Mathematical Model for TRPM8 Dynamics in Cold Sensory Neurons

The primary channel responsible for cold thermo-transduction in mammals is the transient receptor potential melastatin 8 (TRPM8) channel. TRPM8 is a polymodal, nonselective cation channel with an activation that is dependent on a variety of signals, including the membrane potential, calcium concentration, temperature, and ligands such as menthol. Mathematical modeling provides valuable insight into biochemical phenomena, such as the activity of these channels, which are difficult to observe experimentally. Here, we propose a TRPM8 gating model, represented as a system of ordinary differential equations with menthol, calcium, voltage, and temperature dependencies. We use voltage-clamp data from transfected HEK293 cells in the presence of menthol to create a menthol-dependent voltage shift of activation.
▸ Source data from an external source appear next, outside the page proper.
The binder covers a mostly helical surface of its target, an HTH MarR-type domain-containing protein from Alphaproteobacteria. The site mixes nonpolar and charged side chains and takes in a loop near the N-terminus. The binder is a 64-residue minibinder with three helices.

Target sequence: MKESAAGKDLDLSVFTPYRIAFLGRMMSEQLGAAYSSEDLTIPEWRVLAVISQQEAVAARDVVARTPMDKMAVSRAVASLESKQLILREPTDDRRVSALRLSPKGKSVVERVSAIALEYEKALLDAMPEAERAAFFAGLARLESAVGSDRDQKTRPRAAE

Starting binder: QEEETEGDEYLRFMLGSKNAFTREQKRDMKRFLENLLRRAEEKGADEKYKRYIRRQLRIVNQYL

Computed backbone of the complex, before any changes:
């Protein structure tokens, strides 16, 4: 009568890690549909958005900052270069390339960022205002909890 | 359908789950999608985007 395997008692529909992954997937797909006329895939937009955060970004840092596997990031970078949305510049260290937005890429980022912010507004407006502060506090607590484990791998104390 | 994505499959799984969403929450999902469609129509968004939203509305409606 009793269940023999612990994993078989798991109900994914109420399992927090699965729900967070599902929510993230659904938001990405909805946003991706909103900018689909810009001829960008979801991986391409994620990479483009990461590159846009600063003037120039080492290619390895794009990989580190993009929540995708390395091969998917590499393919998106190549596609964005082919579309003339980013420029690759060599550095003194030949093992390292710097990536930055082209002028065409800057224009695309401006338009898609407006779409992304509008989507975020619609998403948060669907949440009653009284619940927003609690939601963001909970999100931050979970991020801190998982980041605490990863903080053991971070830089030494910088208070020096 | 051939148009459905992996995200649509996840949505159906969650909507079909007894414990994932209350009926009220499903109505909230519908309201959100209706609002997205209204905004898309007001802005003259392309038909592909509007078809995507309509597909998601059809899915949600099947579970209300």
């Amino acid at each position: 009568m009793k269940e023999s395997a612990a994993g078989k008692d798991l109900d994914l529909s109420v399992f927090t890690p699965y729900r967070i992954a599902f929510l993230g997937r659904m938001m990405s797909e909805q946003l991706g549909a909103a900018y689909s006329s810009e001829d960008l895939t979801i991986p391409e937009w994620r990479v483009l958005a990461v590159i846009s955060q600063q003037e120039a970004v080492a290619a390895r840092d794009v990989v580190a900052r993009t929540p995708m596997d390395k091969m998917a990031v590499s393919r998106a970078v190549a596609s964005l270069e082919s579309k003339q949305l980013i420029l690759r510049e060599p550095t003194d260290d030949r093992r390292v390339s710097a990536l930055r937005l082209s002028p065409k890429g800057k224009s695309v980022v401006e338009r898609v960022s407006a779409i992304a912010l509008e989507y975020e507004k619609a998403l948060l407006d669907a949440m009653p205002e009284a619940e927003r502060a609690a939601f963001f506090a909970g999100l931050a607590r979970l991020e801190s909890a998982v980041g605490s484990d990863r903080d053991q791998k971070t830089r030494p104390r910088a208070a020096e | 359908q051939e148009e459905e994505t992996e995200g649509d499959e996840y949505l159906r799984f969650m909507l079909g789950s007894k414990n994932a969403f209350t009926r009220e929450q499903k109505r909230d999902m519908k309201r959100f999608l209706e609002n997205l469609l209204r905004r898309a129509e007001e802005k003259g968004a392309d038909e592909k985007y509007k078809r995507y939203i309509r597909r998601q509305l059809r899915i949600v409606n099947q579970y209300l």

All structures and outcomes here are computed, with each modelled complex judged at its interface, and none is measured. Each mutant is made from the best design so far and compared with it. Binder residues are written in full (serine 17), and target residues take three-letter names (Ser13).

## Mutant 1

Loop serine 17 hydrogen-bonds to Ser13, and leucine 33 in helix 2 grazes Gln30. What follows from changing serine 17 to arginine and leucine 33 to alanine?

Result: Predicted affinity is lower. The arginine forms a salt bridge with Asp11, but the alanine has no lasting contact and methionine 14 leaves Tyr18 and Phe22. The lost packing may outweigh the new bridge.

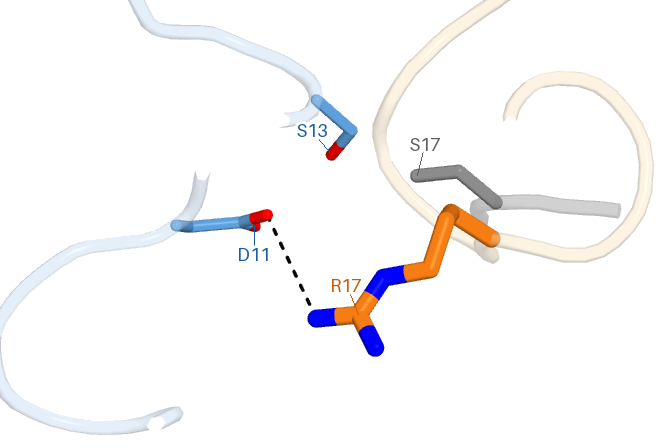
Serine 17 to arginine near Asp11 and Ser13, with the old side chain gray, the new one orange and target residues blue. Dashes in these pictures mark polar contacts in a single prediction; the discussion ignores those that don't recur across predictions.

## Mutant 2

We fit the parameters of the TRPM8 gating model to replicate experimental TRPM8 transfected HEK293 cell voltage clamp electrophysiology data using a genetic algorithm. Using k-means clustering, we note eight clusters within 110 total parameter sets consisting of parameter solutions that provide a good fit to the experimental data. We then replicate novel fixed-voltage temperature ramp and fixed-temperature voltage ramp experimental data, demonstrating that our model can replicate the dynamic behaviors of TRPM8. With this TRPM8 gating model, we analyze the various parameter sets obtained from the genetic algorithm and find that different parameter combinations of calcium decay, calcium voltage shift of activation, and temperature sensitivity are able to match static voltage clamp data although differ in their effects on hysteresis and maximal current within prolonged temperature ramp simulations.